There are pictures in the records below; leave them out and set down exactly the lines from the one holding "S56L with target K42 and Q45." through the one holding "User: How does Y52I+S57N+Y103E".
[Opening MATERIAL FOR THE TASK section]
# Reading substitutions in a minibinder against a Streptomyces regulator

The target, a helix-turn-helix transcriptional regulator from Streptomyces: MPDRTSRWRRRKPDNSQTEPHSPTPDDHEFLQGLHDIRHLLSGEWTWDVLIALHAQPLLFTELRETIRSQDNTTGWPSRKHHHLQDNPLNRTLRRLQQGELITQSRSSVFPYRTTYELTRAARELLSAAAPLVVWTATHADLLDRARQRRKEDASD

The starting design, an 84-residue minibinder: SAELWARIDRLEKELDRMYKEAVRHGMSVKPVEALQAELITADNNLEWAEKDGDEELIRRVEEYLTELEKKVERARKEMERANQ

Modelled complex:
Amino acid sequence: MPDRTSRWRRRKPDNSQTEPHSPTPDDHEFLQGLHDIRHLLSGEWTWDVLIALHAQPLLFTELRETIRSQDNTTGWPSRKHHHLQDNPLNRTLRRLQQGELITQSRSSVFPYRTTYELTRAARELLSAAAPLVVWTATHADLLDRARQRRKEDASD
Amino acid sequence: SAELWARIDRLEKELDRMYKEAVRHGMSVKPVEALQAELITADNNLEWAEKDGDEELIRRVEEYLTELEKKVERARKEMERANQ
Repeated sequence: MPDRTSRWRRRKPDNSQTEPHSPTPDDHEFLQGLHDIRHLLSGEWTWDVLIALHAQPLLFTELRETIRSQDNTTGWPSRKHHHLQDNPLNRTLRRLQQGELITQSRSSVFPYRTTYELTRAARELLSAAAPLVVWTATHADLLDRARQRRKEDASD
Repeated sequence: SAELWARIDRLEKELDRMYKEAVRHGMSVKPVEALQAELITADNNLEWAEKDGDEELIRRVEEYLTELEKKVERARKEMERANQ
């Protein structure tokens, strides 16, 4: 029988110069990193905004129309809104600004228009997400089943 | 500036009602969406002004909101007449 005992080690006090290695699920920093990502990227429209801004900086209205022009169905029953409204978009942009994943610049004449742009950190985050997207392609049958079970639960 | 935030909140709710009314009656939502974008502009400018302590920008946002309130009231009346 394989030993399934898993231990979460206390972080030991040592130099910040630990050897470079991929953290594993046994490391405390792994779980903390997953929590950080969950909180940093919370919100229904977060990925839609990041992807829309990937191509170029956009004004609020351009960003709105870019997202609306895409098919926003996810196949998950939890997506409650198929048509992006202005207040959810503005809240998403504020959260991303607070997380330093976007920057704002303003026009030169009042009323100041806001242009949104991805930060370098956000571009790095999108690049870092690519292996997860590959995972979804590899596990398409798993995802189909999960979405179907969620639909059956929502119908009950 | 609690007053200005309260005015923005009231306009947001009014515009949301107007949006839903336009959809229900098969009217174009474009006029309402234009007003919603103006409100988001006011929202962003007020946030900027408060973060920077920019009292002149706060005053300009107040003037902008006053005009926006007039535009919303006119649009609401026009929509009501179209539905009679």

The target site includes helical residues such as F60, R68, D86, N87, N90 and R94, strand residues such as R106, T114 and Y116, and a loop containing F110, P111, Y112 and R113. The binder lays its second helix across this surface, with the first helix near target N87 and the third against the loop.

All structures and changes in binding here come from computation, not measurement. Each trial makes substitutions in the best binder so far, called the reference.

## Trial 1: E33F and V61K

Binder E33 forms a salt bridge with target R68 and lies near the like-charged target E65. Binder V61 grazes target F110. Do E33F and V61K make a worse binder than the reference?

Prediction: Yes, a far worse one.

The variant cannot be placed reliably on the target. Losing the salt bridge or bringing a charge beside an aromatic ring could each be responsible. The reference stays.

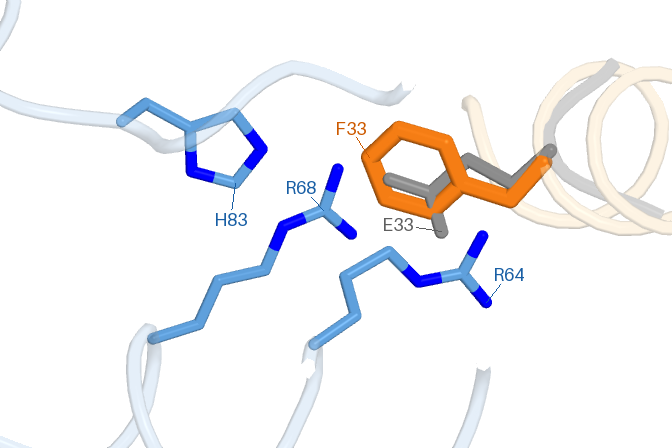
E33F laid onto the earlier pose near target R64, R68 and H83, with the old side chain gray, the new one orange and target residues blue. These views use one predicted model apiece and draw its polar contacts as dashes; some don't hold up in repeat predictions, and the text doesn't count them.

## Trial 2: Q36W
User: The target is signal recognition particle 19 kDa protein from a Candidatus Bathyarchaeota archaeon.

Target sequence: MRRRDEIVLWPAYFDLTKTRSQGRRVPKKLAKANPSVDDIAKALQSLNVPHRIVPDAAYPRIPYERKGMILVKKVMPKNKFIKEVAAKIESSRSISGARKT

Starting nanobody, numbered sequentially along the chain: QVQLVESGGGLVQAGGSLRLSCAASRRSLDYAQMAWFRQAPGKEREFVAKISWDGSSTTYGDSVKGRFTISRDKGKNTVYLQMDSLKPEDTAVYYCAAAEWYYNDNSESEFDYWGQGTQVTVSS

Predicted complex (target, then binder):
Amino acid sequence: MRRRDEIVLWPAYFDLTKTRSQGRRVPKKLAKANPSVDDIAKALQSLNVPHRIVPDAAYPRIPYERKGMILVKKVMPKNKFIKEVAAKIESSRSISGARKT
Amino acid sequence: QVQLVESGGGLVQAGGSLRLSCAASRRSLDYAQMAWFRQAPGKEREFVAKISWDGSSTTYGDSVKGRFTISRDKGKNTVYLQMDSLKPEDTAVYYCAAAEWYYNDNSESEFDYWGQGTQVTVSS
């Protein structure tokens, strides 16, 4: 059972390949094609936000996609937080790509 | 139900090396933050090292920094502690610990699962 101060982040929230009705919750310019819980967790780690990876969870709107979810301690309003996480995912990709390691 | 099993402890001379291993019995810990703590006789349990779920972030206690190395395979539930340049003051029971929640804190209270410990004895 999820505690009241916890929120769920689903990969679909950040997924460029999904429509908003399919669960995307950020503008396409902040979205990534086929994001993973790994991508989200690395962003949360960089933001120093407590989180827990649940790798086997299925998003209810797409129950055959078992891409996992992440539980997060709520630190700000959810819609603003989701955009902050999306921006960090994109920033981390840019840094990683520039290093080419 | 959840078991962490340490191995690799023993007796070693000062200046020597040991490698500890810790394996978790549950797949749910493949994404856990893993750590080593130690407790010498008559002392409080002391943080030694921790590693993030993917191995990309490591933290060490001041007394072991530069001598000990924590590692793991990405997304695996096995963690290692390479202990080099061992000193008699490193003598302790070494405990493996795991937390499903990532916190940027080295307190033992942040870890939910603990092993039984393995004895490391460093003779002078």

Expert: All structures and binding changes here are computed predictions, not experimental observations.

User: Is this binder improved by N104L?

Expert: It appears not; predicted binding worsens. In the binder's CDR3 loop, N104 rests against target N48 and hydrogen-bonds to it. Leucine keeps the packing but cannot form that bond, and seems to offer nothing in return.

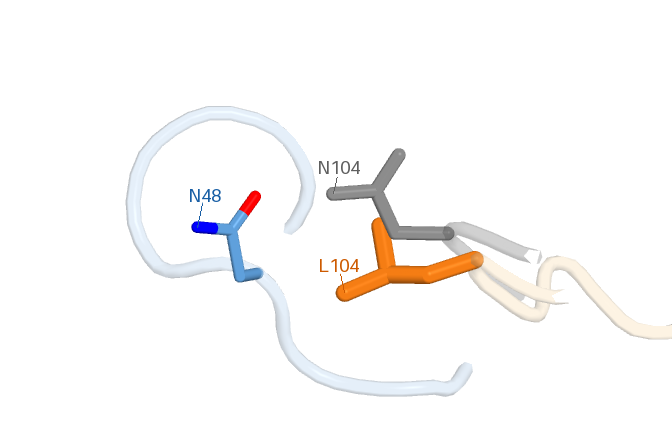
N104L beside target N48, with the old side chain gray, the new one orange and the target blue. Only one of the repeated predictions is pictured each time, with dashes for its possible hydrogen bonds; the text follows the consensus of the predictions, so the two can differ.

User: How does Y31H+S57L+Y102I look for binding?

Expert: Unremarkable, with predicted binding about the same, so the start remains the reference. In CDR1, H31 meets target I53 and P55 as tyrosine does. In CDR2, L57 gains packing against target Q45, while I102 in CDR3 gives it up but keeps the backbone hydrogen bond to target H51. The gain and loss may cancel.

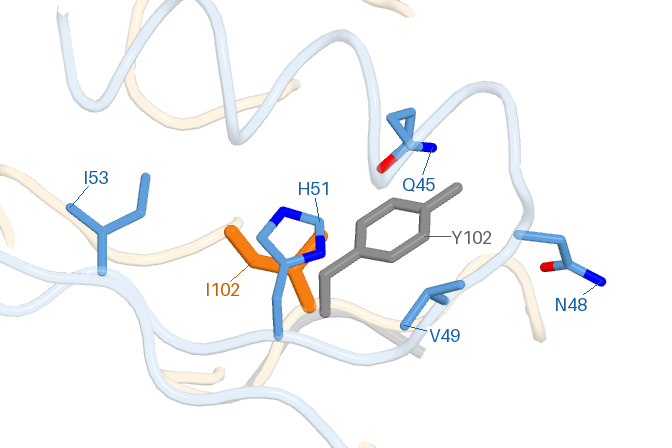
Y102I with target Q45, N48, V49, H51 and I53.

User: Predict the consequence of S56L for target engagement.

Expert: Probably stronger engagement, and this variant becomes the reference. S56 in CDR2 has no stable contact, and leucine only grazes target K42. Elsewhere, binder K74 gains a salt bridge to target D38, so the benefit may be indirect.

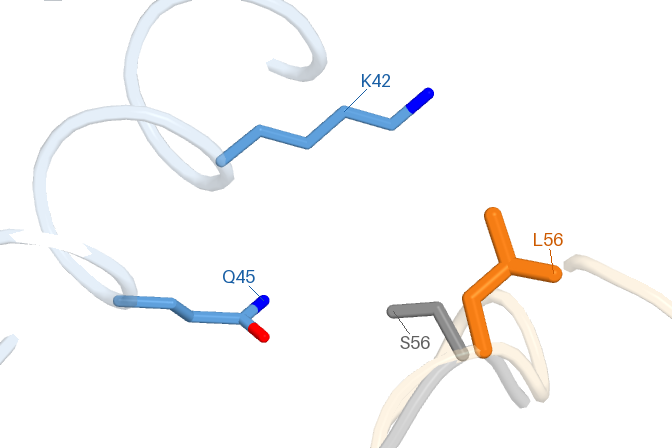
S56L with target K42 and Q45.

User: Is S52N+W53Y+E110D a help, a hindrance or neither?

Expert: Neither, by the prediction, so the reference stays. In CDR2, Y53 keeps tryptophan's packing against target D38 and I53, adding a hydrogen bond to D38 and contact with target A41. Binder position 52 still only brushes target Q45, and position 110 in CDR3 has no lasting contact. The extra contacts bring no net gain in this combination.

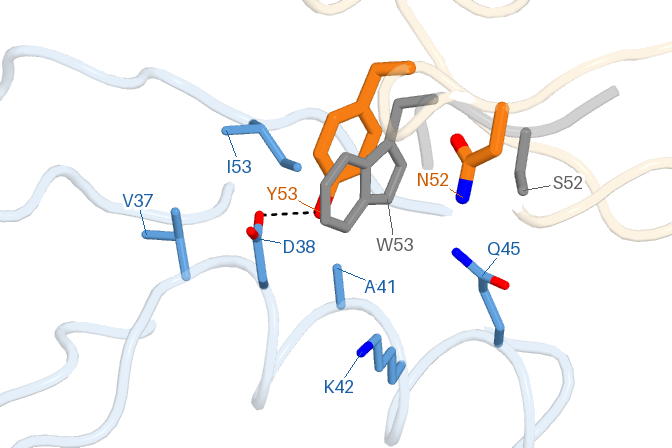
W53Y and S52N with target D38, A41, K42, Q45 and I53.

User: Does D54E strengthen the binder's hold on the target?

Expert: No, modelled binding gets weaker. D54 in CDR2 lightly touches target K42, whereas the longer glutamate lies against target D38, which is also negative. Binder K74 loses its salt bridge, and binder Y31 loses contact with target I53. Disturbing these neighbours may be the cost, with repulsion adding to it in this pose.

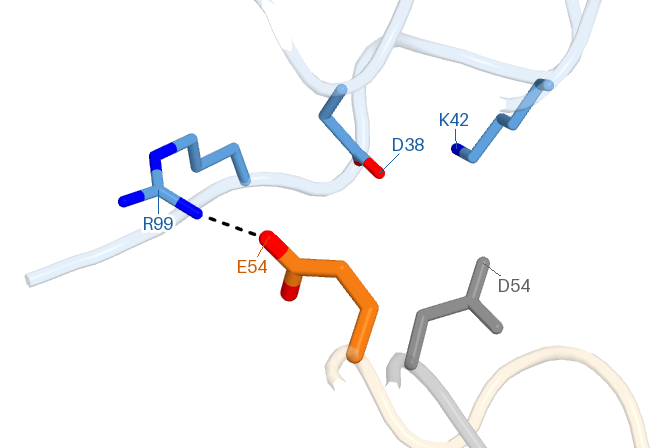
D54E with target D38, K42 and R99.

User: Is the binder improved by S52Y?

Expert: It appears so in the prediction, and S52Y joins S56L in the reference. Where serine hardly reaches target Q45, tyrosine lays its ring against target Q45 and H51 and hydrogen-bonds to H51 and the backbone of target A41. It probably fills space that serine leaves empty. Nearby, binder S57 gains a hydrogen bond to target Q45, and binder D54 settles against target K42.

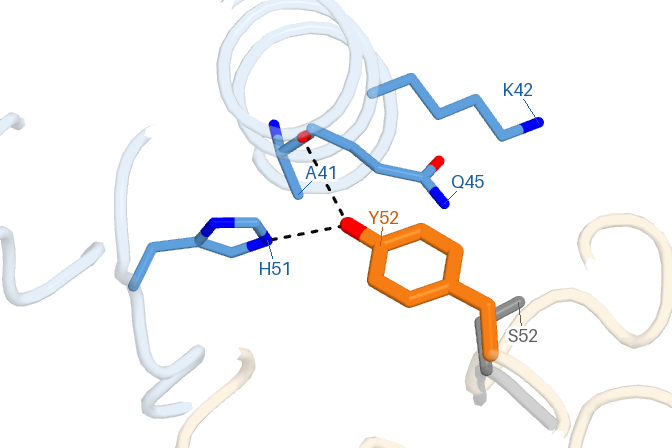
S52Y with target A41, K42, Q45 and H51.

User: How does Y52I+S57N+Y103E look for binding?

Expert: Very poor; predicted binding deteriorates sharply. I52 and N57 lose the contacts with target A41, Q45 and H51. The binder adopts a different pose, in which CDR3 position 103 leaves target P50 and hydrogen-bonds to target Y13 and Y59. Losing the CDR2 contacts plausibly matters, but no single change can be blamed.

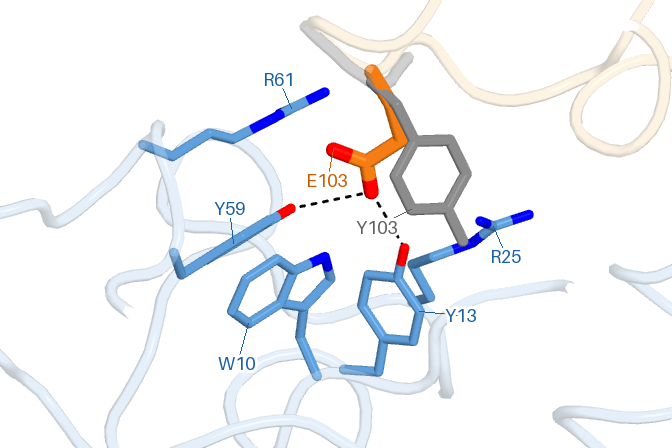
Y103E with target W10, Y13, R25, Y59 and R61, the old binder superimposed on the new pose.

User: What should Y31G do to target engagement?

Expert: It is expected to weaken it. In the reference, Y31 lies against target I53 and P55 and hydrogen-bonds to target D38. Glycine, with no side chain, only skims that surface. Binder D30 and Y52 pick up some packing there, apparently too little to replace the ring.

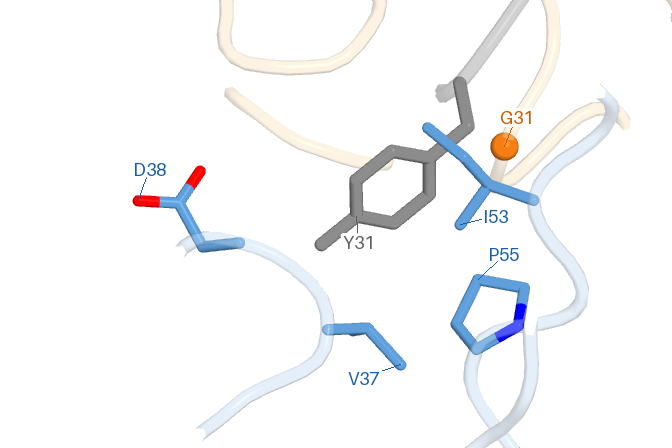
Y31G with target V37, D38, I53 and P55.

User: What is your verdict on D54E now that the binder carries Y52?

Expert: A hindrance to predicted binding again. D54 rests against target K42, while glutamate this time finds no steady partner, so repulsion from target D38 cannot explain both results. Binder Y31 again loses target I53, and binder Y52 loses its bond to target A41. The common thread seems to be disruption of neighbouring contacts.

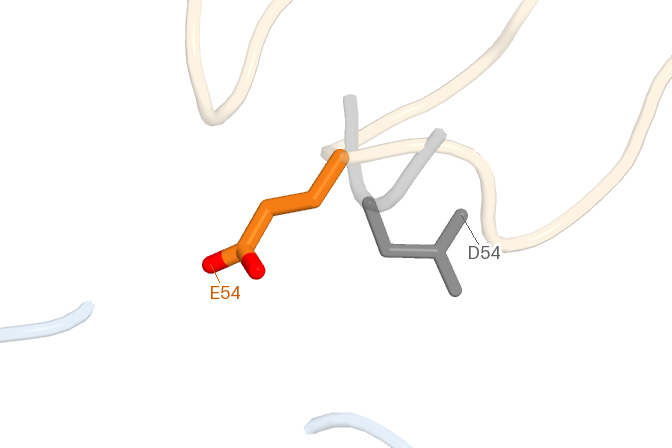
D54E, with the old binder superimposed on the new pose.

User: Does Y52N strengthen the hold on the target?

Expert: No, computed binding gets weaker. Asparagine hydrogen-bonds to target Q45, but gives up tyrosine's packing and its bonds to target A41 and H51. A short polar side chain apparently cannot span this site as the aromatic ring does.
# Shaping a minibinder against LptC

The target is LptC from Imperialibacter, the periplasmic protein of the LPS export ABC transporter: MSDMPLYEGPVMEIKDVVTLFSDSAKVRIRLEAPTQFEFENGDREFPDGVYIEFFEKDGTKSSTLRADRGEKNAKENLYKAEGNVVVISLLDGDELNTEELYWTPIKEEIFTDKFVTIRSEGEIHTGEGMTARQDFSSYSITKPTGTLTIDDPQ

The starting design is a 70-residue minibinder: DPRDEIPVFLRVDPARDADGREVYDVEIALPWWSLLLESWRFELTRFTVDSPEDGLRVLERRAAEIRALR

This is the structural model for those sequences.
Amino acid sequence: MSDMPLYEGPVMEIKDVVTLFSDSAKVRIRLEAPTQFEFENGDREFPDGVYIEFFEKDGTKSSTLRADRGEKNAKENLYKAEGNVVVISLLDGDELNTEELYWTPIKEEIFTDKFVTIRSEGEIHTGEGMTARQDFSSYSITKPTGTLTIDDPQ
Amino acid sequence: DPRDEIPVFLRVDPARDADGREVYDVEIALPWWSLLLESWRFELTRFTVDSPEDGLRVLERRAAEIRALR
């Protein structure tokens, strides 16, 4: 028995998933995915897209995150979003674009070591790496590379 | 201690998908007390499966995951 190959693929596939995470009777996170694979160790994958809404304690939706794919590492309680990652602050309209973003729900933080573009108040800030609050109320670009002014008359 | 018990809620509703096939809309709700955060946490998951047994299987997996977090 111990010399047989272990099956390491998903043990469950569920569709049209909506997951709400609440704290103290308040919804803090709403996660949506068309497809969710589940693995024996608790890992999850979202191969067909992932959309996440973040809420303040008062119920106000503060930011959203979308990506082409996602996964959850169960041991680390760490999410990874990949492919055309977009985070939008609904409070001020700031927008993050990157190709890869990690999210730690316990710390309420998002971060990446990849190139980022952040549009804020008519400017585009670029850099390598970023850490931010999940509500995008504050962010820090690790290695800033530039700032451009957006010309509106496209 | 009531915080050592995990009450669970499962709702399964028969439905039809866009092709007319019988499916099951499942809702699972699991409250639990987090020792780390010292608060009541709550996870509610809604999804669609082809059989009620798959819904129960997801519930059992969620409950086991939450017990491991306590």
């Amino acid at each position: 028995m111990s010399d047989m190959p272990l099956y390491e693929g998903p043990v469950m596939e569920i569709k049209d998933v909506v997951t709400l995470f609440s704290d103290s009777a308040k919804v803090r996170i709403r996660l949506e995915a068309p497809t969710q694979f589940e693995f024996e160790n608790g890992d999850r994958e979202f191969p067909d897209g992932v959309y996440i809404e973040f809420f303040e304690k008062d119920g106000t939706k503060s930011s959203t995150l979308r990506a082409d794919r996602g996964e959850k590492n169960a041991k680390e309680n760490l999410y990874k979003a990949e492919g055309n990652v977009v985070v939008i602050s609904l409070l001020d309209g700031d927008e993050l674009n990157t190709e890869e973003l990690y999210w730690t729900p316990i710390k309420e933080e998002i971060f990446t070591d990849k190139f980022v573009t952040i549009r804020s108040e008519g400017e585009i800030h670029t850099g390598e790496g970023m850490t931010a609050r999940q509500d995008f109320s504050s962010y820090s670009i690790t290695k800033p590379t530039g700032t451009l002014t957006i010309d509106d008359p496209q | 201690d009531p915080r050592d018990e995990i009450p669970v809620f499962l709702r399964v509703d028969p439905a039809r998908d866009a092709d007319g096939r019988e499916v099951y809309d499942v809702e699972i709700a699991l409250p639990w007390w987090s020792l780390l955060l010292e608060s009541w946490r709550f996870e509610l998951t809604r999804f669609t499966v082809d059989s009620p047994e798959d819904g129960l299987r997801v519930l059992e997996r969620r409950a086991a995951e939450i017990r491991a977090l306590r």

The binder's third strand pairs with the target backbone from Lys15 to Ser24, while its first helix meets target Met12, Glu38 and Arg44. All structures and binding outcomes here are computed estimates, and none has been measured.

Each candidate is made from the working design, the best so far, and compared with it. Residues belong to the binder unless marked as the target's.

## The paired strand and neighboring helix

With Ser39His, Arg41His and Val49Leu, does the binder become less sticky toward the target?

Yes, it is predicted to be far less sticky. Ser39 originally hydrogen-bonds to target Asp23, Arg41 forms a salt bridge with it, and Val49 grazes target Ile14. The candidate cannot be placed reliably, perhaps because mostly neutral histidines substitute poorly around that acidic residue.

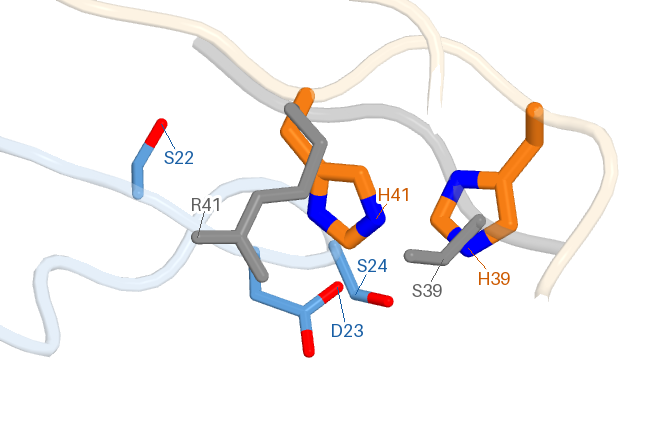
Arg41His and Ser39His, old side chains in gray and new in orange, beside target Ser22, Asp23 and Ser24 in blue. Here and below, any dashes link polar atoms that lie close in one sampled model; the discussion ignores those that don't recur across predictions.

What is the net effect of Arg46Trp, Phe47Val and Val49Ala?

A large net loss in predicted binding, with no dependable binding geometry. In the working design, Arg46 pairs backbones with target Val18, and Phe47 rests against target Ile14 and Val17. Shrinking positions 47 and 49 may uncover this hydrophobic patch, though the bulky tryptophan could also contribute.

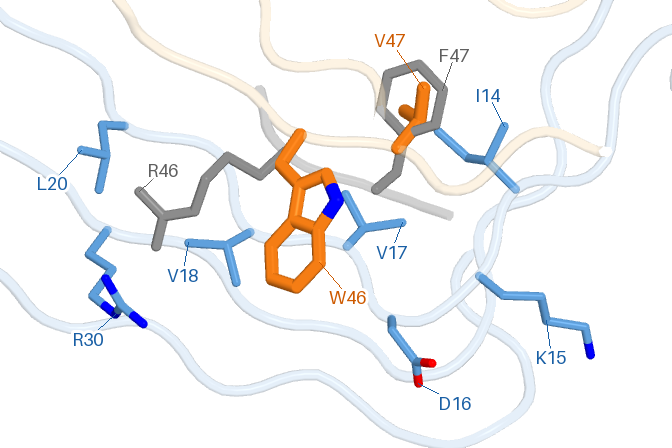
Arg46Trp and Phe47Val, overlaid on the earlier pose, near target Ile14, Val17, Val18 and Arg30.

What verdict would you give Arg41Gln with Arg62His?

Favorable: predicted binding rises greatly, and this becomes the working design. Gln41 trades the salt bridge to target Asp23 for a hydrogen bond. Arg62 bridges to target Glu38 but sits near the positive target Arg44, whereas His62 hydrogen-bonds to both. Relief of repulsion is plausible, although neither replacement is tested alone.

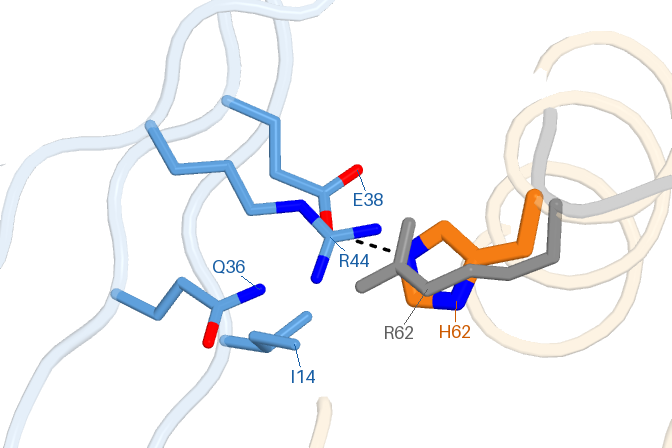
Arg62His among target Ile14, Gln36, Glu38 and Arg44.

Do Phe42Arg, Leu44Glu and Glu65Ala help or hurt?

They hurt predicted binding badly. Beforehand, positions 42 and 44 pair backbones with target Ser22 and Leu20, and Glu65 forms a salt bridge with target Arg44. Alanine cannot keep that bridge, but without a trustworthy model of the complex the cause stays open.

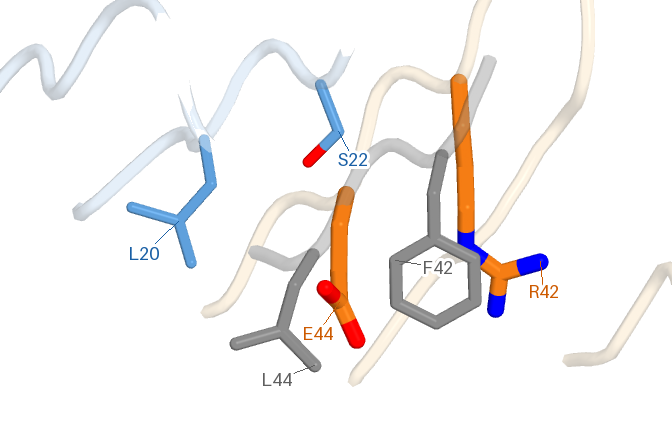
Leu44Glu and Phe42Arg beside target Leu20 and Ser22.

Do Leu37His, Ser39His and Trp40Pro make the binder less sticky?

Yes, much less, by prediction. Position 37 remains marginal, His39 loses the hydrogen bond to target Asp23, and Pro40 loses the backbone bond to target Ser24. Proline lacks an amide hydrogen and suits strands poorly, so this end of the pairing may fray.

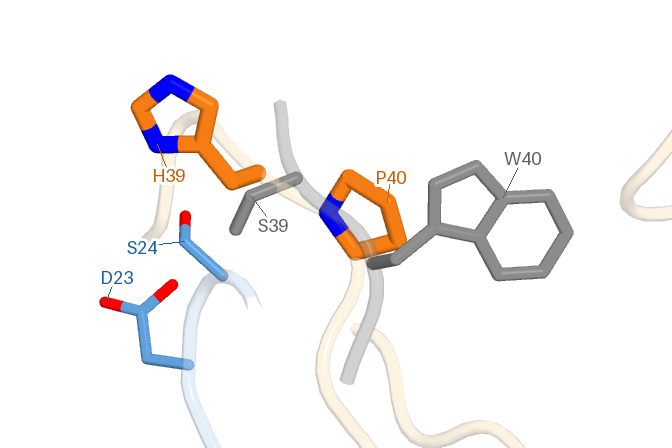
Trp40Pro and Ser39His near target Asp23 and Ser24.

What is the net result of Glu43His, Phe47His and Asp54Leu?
[Closing MATERIAL FOR THE TASK section]
* [TASK RESPONSE]:
S56L with target K42 and Q45.

User: Is S52N+W53Y+E110D a help, a hindrance or neither?

Expert: Neither, by the prediction, so the reference stays. In CDR2, Y53 keeps tryptophan's packing against target D38 and I53, adding a hydrogen bond to D38 and contact with target A41. Binder position 52 still only brushes target Q45, and position 110 in CDR3 has no lasting contact. The extra contacts bring no net gain in this combination.

W53Y and S52N with target D38, A41, K42, Q45 and I53.

User: Does D54E strengthen the binder's hold on the target?

Expert: No, modelled binding gets weaker. D54 in CDR2 lightly touches target K42, whereas the longer glutamate lies against target D38, which is also negative. Binder K74 loses its salt bridge, and binder Y31 loses contact with target I53. Disturbing these neighbours may be the cost, with repulsion adding to it in this pose.

D54E with target D38, K42 and R99.

User: Is the binder improved by S52Y?

Expert: It appears so in the prediction, and S52Y joins S56L in the reference. Where serine hardly reaches target Q45, tyrosine lays its ring against target Q45 and H51 and hydrogen-bonds to H51 and the backbone of target A41. It probably fills space that serine leaves empty. Nearby, binder S57 gains a hydrogen bond to target Q45, and binder D54 settles against target K42.

S52Y with target A41, K42, Q45 and H51.

User: How does Y52I+S57N+Y103E look for binding?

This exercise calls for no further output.